--- Work order ---
Scan the listing for the word "from" and report every line that contains it.

--- Data to examine ---

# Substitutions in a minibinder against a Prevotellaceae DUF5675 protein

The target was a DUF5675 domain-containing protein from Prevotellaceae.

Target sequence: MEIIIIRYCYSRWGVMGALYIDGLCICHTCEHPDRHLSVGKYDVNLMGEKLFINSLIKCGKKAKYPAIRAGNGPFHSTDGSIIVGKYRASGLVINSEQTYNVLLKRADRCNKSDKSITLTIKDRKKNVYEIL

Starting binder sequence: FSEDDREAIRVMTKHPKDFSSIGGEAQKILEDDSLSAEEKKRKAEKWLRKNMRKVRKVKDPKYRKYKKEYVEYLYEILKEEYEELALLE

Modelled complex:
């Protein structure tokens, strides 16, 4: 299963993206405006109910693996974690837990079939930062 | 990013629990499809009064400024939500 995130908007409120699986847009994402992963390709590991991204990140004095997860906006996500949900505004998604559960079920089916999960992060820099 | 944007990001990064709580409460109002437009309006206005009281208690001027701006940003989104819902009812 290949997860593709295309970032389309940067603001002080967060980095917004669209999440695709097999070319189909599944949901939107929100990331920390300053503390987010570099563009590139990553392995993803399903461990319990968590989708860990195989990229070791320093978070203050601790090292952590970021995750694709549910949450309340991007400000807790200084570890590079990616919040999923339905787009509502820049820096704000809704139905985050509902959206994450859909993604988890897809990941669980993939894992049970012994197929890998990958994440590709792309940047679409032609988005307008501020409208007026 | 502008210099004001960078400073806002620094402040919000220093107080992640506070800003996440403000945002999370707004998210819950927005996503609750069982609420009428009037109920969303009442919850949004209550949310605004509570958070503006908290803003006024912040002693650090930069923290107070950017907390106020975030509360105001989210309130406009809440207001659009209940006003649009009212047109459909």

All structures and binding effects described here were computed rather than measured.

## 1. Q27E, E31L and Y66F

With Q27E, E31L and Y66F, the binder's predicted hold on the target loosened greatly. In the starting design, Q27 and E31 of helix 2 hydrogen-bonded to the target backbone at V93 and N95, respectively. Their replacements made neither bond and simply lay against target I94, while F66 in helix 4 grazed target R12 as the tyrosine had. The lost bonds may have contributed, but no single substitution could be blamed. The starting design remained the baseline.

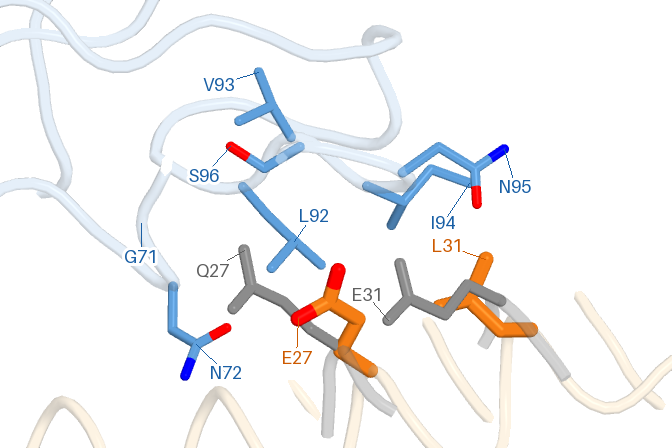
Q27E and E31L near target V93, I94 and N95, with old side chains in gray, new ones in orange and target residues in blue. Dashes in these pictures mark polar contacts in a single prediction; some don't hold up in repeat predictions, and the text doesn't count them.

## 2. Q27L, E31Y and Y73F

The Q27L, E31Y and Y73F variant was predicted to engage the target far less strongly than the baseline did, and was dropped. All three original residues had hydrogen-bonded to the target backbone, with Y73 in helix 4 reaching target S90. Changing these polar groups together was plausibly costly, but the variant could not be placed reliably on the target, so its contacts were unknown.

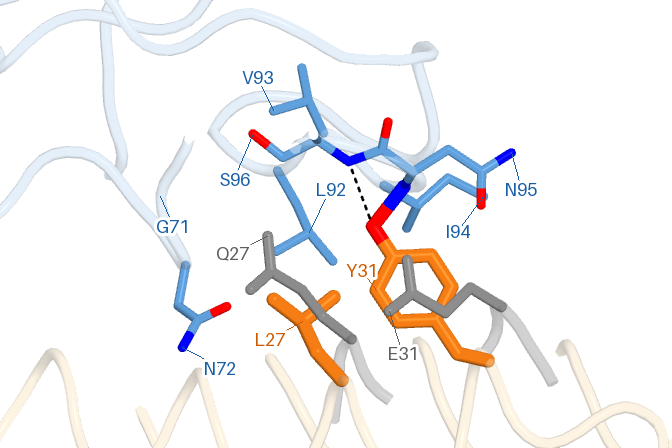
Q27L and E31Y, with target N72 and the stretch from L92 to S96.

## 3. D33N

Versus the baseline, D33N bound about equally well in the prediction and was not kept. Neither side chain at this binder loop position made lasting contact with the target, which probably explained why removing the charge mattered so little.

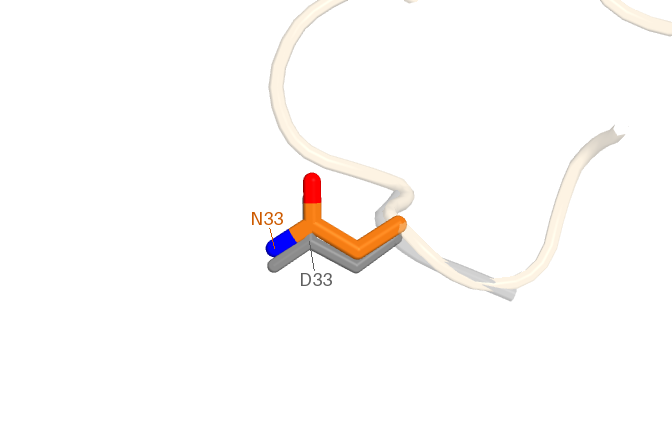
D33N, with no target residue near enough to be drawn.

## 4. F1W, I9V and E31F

--- Solved exercise ---
The target was a DUF5675 domain-containing protein from Prevotellaceae.
Q27L and E31Y, with target N72 and the stretch from L92 to S96.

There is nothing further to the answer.